Я ехал вниз, все больше отдаляясь от ларьков возле метро. Внезапно я почувствовал, что мне душно, душно не телу, а мозгам. Череп слишком мал для моих мозгов, надо бы отворить его, чтобы мозг подышал. С этим ощущением мозгового удушья я вошел в вагон. Я даже шапку снял, даже оттянул пальцем воротник свитера и рубашки, чтобы хоть как-то уменьшить духоту, хотя духота была не там. Голос больше не звучал. Ему главное, чтобы процесс пошел, а дальше не его дело. Испытывал ли я острую жажду выпить? Нет. Но я знал, математически знал, что если я выпью, эта мозговая духота исчезнет. Кто бы не выпил в таком положении? Но я ехал и ехал. На одной остановке привалила целая толпа, и я оказался зажат со всех сторон. Я так разозлился, что у меня появилось жгучее желание выйти, сорвать злость; но я тут же поймал себя за руку, понимая, что это лишь предлог, чтобы выйти из вагона, потом из метро и подойти к ларькам. Вдруг - без всяких внешних причин - я почти ощутил вкус холодного пива во рту, и во мне мгновенно, как промокашка, пропитанная бензином, вспыхнуло желание выпить, немедленно выпить, выпить во что б это ни стало. У меня аж втянулся живот, и начало резать глаза от выступивших слез. Черт, мы как раз только что отъехали от очередной станции. Я чуть не топнул ногой, по-детски капризно, как ребенок, которому не хотят покупать игрушку. Но, как говорится, все имеет конец, и мы все-таки подъехали к следующей станции. Я очень корректно выговаривал: "Вы сейчас выходите?", "Разрешите пройти", раз пришлось перелезать через тележку с багажом, я очень вежливо извинился два раза. Я был сама вежливость и корректность. Я уже знал, что сейчас произойдет. Напряжение во мне оставалось, только начало медленно-медленно спадать. Я твердо подошел к поднимающему эскалатору и твердо стал на твердую ступеньку. Со стороны я был спокоен, как разведчик перед вылазкой. Но внутри меня бушевало нетерпение. Я еле удерживался, чтобы не дрыгаться, как человек, которому очень хочется по-маленькому, еле удерживался, чтобы не подталкивать эскалаторный резиновый ремень.
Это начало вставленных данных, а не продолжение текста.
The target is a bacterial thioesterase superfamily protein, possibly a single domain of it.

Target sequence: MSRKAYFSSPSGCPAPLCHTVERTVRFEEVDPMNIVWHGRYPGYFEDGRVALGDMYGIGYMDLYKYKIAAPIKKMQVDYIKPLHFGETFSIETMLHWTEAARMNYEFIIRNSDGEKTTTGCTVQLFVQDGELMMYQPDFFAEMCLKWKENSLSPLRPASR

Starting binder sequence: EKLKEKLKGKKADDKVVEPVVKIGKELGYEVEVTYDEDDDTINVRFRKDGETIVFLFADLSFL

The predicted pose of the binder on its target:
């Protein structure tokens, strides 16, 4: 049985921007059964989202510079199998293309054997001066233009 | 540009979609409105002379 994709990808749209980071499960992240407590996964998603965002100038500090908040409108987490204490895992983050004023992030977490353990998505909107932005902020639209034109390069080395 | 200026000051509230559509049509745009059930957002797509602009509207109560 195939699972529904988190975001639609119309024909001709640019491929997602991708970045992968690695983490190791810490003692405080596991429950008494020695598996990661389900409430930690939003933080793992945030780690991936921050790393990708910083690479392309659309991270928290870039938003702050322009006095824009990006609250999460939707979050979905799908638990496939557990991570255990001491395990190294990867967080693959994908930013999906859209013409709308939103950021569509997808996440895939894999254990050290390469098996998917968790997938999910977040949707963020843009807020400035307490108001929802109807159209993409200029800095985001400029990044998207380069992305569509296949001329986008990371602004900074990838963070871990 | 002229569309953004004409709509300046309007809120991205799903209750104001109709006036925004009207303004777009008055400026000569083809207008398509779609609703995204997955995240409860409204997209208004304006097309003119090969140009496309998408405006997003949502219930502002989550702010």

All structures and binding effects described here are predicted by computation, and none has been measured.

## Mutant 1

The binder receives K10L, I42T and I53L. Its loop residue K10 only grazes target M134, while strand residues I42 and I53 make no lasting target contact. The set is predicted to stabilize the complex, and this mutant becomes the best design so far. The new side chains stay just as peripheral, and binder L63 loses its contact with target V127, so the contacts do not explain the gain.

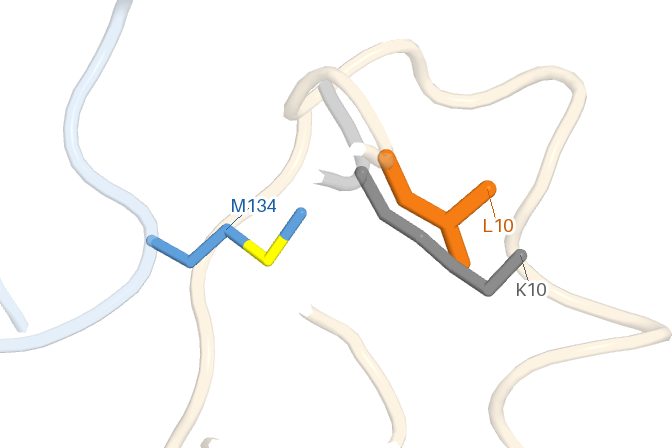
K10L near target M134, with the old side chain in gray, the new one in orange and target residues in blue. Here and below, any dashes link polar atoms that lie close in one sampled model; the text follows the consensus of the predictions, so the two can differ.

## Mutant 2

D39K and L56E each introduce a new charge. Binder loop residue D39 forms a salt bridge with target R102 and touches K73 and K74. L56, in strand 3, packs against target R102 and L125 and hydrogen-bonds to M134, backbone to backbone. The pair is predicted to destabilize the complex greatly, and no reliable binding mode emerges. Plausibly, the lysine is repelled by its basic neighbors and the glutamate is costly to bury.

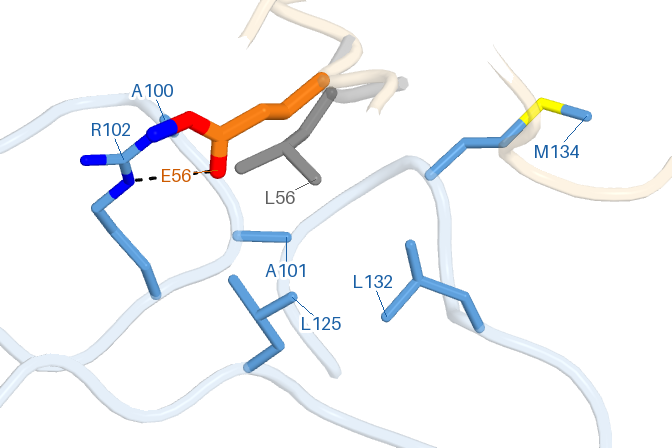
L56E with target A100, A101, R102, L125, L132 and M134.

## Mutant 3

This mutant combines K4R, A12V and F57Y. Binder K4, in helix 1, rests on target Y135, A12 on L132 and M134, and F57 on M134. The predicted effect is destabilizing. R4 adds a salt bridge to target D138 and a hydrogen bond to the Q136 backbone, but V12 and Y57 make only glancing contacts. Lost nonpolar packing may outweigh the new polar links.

Я не знаю, алкоголизм ли это, или просто необузданность желаний. Нарколог сказал: формирующаяся патологическая зависимость от алкоголя. Ну, еще только "формирующаяся"...
Железным шагом я прошествовал к ларьку. У ларька была небольшая очередь. У других ларьков тоже. Так, это ничего. Очередь быстро кончится. Мне представилось, что череп у меня с навинчивающейся крышкой. Как бы сейчас мне хотелось ее отвинтить! Чтобы хоть немножко подышали мозги. Душу бы размягчить... Чтоб отмякла, отмокла... Пошел мелкий снежок, или он все время шел, а я только сейчас его заметил. Я подставил снегу свою горячую голову. Стало немного легче.
Что-то все стоим, стоим.
Что ж очередь не идет совсем, мать ее так?! Заснула она там, что ли?!
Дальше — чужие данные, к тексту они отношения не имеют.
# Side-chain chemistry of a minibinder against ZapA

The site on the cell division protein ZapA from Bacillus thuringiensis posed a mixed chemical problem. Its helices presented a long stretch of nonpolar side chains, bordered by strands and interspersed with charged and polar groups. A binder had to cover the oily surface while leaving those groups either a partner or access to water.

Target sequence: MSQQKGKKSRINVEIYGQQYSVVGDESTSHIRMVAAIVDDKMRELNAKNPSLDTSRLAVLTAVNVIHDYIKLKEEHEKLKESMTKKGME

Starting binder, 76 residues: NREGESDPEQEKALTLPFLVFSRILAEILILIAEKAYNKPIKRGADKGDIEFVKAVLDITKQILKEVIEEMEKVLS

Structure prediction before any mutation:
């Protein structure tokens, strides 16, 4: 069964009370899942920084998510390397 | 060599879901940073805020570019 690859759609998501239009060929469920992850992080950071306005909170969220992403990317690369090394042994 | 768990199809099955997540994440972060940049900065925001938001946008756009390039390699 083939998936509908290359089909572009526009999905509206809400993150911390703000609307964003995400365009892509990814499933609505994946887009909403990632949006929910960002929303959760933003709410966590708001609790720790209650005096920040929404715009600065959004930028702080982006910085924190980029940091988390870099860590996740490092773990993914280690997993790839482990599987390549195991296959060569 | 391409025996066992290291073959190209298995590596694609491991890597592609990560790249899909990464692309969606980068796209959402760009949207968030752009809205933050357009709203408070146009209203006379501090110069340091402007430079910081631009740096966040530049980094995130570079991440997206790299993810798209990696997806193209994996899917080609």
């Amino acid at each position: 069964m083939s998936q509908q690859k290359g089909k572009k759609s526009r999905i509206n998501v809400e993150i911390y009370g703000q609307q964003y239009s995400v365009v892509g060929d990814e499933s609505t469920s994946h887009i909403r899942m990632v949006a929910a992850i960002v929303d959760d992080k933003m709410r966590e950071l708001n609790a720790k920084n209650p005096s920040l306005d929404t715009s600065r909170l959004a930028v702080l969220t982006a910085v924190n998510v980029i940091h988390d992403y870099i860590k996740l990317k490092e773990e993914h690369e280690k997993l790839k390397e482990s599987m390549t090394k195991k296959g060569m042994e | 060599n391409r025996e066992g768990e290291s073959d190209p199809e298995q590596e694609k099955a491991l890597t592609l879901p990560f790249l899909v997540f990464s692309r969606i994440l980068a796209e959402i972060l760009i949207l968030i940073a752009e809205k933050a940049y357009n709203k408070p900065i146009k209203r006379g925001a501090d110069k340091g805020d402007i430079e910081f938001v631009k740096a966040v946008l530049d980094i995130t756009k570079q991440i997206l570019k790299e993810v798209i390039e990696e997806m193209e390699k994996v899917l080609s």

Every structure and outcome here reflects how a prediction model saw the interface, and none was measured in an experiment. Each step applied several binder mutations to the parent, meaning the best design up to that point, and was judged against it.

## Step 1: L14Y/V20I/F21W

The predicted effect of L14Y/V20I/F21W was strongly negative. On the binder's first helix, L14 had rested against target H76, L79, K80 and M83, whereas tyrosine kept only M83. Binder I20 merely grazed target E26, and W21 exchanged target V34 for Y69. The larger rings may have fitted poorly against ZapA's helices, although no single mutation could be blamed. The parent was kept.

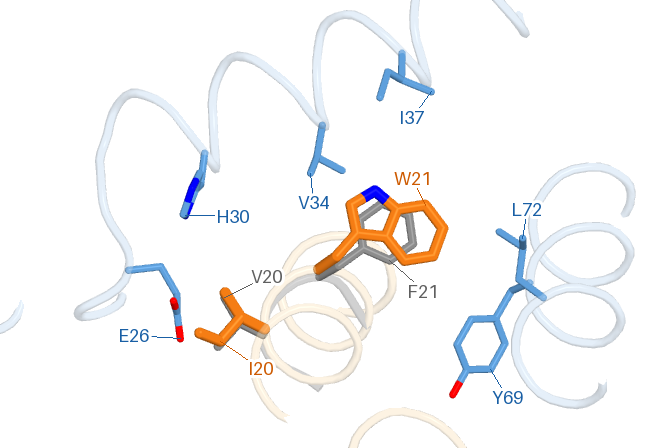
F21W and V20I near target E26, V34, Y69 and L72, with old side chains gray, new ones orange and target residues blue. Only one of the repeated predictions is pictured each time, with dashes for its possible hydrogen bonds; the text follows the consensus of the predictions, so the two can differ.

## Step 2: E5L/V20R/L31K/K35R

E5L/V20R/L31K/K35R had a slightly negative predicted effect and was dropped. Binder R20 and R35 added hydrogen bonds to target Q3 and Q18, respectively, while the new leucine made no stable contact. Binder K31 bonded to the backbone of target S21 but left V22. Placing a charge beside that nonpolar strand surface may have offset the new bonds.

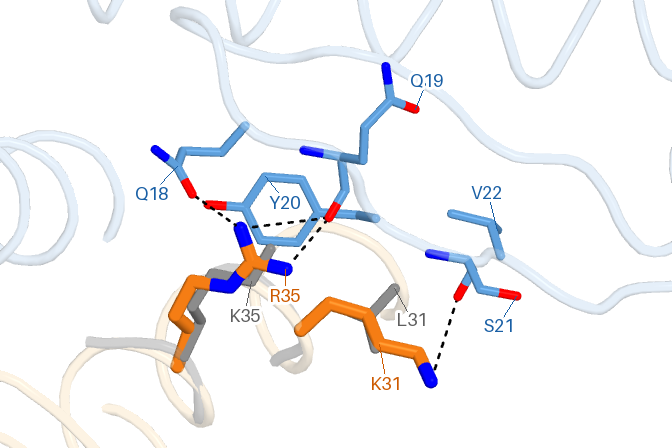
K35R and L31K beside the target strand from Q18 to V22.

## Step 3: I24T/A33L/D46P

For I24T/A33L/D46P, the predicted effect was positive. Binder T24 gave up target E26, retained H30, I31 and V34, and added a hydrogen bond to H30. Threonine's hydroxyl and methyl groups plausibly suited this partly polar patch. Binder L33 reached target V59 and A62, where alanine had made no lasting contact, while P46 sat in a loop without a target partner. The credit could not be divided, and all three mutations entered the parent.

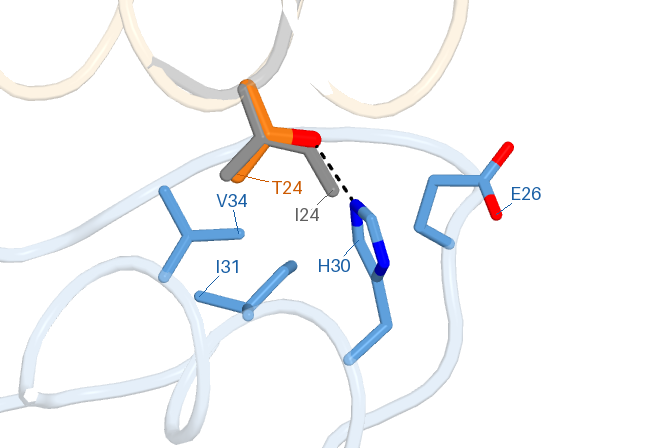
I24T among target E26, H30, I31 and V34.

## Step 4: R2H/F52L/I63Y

Наконец я у самого окошечка. Теперь я хозяин положения.
- Две девятки, пожалуйста, - негромко, с достоинством говорю я.
Она переспрашивает.
- Две девятки, пожалуйста, - уже громче повторяю я, все так же, с достоинством, хотя говорить, повысив голос и одновременно с достоинством, не так-то легко.
А внутри меня: давай пива скорее, мать твою! Не видишь, что ли, что творится с человеком, муха сонная?!
Девятка дрянная вещь. Но крепкая и дешевая.
В руках у меня две открытые бутылки. Я стою в межларечном пространстве. Хотел стать как можно дальше от людской толкотни, но не пускают наваленные друг на друга картонные коробки. На душе торжественно, как будто я стою на пьедестале почета и под звуки государственного гимна сейчас на меня навесят золотую медаль. И еще я чувствовал, что сегодня буду пить сколько мне угодно. Сегодня - мой день!
Ну, с богом!
Судорожно сжималось горло, пресекалось дыхание, мешая глотать.
Ну все, пошла расслабуха. Я наконец дышу, мои мозги дышат. Я все больше и больше тонул в блаженстве, даже с одной бутылки.